The observed association between male sex and a lower likelihood of driving limitation may reflect behavioural or sociocultural differences in driving habits and self-regulation. Previous studies have suggested that men may be less likely to restrict driving despite health-related limitations [11]. This finding should be interpreted cautiously but may be relevant in patient counselling.

The study has several limitations. First, its cross-sectional design precludes conclusions regarding temporal or causal relationships. Second, driving behaviour was assessed using a study-specific self-reported questionnaire that was not formally validated and may be influenced by recall bias, reporting bias, and social desirability bias. Participants may have underreported or overreported driving difficulties, behavioural restrictions, or compensatory self-regulation, which could affect the observed associations.

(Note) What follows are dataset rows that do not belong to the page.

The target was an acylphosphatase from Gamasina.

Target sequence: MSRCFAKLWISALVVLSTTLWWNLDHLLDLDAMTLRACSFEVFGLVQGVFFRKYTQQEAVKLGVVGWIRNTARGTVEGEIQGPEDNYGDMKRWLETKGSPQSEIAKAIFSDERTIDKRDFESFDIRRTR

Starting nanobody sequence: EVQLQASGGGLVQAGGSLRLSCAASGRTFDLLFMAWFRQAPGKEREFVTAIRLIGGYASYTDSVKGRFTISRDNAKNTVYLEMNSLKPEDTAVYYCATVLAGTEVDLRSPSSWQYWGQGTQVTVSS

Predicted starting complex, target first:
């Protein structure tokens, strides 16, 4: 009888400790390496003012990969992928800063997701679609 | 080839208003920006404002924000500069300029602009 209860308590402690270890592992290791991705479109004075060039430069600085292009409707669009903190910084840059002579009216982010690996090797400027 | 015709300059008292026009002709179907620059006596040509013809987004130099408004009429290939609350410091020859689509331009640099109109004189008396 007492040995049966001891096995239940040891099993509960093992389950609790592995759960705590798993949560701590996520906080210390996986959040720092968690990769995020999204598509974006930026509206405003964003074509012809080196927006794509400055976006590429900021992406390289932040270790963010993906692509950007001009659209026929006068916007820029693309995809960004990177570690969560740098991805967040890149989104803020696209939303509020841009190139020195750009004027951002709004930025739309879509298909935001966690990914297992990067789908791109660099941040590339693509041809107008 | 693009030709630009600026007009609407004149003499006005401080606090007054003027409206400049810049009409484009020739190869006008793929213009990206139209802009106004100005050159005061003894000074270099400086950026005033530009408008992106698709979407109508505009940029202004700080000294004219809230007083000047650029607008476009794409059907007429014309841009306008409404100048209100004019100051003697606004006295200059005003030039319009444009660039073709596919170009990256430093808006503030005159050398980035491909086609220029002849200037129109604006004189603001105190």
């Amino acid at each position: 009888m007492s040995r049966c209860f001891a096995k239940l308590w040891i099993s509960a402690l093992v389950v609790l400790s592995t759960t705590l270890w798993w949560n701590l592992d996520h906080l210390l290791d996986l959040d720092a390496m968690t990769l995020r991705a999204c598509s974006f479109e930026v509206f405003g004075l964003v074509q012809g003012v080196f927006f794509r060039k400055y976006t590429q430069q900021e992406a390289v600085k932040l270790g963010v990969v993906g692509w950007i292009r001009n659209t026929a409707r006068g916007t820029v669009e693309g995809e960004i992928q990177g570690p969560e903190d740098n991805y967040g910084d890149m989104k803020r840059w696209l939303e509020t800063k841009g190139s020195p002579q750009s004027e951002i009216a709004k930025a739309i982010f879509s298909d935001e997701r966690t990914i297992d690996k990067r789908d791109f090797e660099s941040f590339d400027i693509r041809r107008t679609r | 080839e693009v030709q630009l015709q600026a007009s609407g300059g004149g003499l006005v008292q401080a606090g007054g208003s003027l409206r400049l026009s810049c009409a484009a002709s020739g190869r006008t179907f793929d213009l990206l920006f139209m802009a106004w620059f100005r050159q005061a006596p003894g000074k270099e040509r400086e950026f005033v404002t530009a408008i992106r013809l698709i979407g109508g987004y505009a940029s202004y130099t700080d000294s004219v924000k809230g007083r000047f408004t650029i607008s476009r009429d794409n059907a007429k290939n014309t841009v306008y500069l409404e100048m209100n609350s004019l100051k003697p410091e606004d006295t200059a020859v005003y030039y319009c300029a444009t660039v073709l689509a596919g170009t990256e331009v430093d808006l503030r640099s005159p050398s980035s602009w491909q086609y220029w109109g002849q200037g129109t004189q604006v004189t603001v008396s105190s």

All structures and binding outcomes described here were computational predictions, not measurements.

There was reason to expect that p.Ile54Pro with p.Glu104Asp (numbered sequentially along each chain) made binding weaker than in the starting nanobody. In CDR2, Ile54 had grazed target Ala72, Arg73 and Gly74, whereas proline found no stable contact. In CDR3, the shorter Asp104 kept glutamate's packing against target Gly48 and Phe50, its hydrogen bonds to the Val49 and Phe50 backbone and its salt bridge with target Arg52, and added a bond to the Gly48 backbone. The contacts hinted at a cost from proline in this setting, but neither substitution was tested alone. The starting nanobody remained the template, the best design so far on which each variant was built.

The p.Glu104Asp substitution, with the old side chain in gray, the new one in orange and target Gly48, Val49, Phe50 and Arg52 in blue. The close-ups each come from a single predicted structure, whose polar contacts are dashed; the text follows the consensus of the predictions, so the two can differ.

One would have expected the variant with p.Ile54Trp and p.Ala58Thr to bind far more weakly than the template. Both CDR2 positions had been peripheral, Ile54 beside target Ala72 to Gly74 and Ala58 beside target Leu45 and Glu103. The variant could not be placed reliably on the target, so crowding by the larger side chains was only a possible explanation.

Third, no objective measures of driving performance, such as simulator-based or on-road assessment, were available; such methods may provide complementary insight into real-world driving behaviour [6]. Fourth, the study was conducted in a single tertiary centre, which may limit generalizability to other healthcare systems or populations. Finally, MD and VFI are global indices and do not capture the spatial location of visual field defects, while the sample size may have limited power for detecting more subtle associations, such as inter-eye asymmetry.

Future prospective multicentre studies incorporating binocular visual field measures and objective driving assessments are needed to validate these findings and refine clinically relevant reference ranges for functional driving impairment in glaucoma.

5. Conclusions

Glaucomatous visual field loss was significantly associated with self-reported driving limitation and behavioural adaptation of driving habits. Progressive deterioration in visual field status was accompanied by a greater likelihood of reduced driving frequency, avoidance of challenging driving conditions, and driving cessation.

Objective perimetric parameters, particularly VFI and MD, may provide useful contextual information when discussing potential driving difficulties with patients. Threshold values identified in this study should be interpreted as exploratory reference points associated with self-reported driving restriction and require further validation before clinical application.